Not everyone is benefiting equally from these trends, but it’s still clear that we’re not in 2003, 2008 or 2013: the challenge now is to ensure that profits from music actually reach artists. But that’s hard to do when DSPs act like fans who primarily consume music – refusing to pay to listen to recorded music. It’s as if auto industry experts advised Ford, “You have to make your money selling Ford-brand trucker hats, because you can only charge the materials for the truck.”

The cut that DSPs take from rights holders and labels from artists is the worst. I’m all for fair compensation, but that’s not possible when the charges are so opaque. Each DSP deducts promotion, fees and customer acquisition costs from the money it pays artists through licensing fees; They tell us there is no other way streaming works. But streaming should be a reliable way for artists to earn a living, which cannot be the case if streaming income is eaten up by fees.

The time is right for artists to experiment with ways to get more money. Several services have raised subscription prices, including Apple Music and Deezer, and Spotify is said to be “considering” it. As the world’s largest paid music-subscription service, a Spotify price increase would not only be a bold statement, it would send the message that artists deserve a better living from music.

The music industry needs to embrace optimism: Streaming revenue may be down, but it won’t stop growing in the near future. We need to stop thinking, “Can music be profitable?” And start asking, “How do we manage these gains?” DSPs pushing back on Apple’s 30% cut means we’re ready to ask these questions.

At Stem, we have first-hand experience with the barriers that are preventing artists and labels from asking DSPs for better deals. Managing revenue is more difficult than in any other digital industry, making it difficult for artists to know their own worth. On November 14, we introduced a new royalty platform and made it available to everyone — even to labels that don’t distribute with us. This platform will put artists and labels on the same page, clearly understanding the value they bring to the table, so they can speak up for themselves and claim what they’re worth.

When the music business faces its next industry-disrupting moment, my guess is it won’t be anything like a repeat of the revenue crunch. I think it will come from a completely different direction: the artists. Labels are fighting for opportunities to work with talent, while artists are finding they have more options than ever before. Artists are already working with multiple labels and distributors and are shopping for partners every time they have a new project. They are going to weigh the offers against each other to secure the best financial support and marketing commitments.

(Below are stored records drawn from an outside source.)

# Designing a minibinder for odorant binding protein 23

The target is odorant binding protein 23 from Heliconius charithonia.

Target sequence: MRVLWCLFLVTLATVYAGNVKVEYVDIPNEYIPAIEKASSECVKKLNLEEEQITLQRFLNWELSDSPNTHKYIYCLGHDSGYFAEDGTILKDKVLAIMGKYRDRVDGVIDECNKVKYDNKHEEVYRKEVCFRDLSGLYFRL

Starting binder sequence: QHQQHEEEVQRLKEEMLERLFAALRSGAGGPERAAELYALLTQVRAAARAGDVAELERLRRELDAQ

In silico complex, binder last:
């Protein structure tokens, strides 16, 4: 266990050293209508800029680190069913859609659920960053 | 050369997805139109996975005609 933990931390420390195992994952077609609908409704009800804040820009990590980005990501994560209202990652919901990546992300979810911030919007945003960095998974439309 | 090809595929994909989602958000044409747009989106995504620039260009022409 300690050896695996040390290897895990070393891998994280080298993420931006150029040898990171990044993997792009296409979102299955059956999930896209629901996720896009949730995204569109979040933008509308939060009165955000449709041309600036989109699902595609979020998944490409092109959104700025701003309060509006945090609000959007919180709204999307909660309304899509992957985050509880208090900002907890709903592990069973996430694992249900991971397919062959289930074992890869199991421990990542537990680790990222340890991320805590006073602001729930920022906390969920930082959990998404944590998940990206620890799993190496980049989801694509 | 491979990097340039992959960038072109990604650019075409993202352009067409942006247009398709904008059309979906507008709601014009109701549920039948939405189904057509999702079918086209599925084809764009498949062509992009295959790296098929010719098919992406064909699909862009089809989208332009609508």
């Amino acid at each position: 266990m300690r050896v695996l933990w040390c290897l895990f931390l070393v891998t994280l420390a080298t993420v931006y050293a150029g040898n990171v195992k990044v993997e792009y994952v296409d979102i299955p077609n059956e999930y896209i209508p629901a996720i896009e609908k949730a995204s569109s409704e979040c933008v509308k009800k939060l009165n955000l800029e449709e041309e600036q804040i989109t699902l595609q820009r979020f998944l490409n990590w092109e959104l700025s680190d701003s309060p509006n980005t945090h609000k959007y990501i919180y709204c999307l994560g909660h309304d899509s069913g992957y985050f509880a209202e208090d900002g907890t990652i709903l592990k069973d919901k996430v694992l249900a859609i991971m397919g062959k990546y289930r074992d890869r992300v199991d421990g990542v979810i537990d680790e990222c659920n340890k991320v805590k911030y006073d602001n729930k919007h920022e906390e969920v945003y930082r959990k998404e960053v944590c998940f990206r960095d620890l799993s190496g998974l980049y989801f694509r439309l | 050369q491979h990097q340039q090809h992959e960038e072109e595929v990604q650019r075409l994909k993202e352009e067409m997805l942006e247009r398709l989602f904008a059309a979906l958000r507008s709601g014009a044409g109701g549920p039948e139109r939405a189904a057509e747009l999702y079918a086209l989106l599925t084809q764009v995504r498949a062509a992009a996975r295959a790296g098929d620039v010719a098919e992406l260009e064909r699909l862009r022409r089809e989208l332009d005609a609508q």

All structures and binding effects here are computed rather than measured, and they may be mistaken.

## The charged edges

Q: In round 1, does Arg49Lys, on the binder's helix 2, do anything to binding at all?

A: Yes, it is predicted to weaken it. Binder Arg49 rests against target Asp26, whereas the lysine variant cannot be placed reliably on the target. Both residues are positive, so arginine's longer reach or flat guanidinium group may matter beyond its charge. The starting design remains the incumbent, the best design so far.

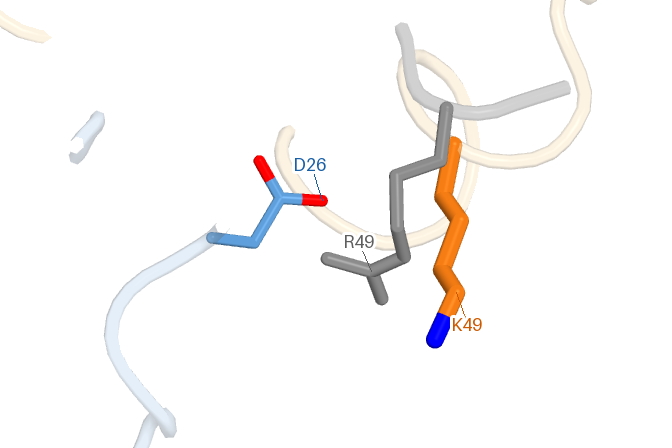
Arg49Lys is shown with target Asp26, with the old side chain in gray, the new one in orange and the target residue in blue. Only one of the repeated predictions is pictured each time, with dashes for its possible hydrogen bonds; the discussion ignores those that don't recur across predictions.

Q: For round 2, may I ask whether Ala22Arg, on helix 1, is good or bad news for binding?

When artists and labels are able to easily access the data that proves their value, they will be in the same strategic position that DSPs are in now. They won’t have to accept bad deals because they will be armed with financial information that puts them in a stronger negotiating position.

Eight years ago, I started a new company because I believe in fans wanted To support artists and music professionals who support them. Today, I don’t just believe it – I have the facts to prove it. And now, artists and labels may have the data to prove it. DSPs will have to respond to the rising cost of music by raising fees for subscribers and allowing more artists to turn their music into their business.